That vociferous public opinion weighed heavily on officials at Virginia Tech as the university struggled to react. “While we can respond to the people who write us, we cannot dispel the negative impression created by the media against the president, the university, the dean and the college, and the department,” wrote the head of the finance department, Vijay Singal, in one memo. “This is a matter of grave importance to us all and, therefore, requires strong action as appropriate that can be cited to external constituents including the media.”

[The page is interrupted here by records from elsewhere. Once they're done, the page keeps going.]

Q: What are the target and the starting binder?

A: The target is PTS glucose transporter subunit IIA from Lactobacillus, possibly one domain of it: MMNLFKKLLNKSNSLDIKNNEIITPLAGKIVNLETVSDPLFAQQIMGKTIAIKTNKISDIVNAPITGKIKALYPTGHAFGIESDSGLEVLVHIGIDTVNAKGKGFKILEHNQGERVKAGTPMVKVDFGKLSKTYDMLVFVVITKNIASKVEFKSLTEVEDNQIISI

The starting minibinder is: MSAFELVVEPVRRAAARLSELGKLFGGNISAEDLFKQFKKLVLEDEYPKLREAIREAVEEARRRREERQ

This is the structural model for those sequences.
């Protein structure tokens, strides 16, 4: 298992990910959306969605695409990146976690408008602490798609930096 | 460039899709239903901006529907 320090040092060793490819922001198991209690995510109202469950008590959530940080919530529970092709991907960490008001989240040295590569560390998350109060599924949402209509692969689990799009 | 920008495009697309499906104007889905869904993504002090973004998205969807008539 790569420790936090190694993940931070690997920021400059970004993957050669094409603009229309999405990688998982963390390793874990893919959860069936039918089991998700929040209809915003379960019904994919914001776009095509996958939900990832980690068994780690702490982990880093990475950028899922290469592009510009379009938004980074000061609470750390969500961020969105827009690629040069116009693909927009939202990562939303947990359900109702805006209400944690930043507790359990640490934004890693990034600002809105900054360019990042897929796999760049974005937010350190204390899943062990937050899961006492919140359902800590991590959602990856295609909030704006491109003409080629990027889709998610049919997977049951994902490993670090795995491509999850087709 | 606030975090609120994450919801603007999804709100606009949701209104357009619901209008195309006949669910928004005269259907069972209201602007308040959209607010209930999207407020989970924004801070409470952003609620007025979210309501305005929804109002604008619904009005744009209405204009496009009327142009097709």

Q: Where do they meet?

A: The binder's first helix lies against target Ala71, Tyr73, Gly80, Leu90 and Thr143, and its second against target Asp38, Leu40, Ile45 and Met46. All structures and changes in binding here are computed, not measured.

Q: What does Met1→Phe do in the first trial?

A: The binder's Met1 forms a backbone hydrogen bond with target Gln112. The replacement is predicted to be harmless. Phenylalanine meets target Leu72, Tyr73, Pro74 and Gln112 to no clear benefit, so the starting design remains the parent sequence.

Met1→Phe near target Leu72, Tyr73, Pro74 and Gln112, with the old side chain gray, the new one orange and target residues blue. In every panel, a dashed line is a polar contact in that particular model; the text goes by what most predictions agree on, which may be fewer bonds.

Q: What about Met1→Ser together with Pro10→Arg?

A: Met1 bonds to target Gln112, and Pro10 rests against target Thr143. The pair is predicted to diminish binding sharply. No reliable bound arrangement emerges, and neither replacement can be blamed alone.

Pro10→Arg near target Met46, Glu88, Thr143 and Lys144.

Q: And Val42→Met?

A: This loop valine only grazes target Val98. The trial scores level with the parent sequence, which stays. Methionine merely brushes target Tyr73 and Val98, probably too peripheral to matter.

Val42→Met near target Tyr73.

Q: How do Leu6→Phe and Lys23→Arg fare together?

The backlash was not limited to the finance department or business school hosting the lecture. On May 4, a political science professor at nearby King University wrote that, as a result of the Riley controversy, “I will actively discourage my students from attending your graduate programs or from transferring into your undergraduate program in the future, and I will not write any letters of recommendation for anyone wishing to attend your program….”
Several alumni threatened to pull donations or cancel bequests to Virginia Tech in their wills. “Don’t ever ask me for money again,” writes one 1992 graduate following the Jason Riley controversy. I’m done.”
“Seriously, I am packing away my VT apparel, canceling my plans to attend some football games this fall and no longer traveling to attend any VT Bowl Games,” another “former Hokie” wrote. “Future donations to the University? You’ve got to be kidding!”
The Virginia Tech Alumni Association also emailed university relations, noting that “we had a trip cancellation [from a 1965 graduate] over the Riley situation.”
Ultimately Virginia Tech was forced to re-invite Riley to appear at the university. Perhaps we’re making progress, perhaps some universities will reconsider disinviting conservatives. Perhaps, but I wouldn’t count on it.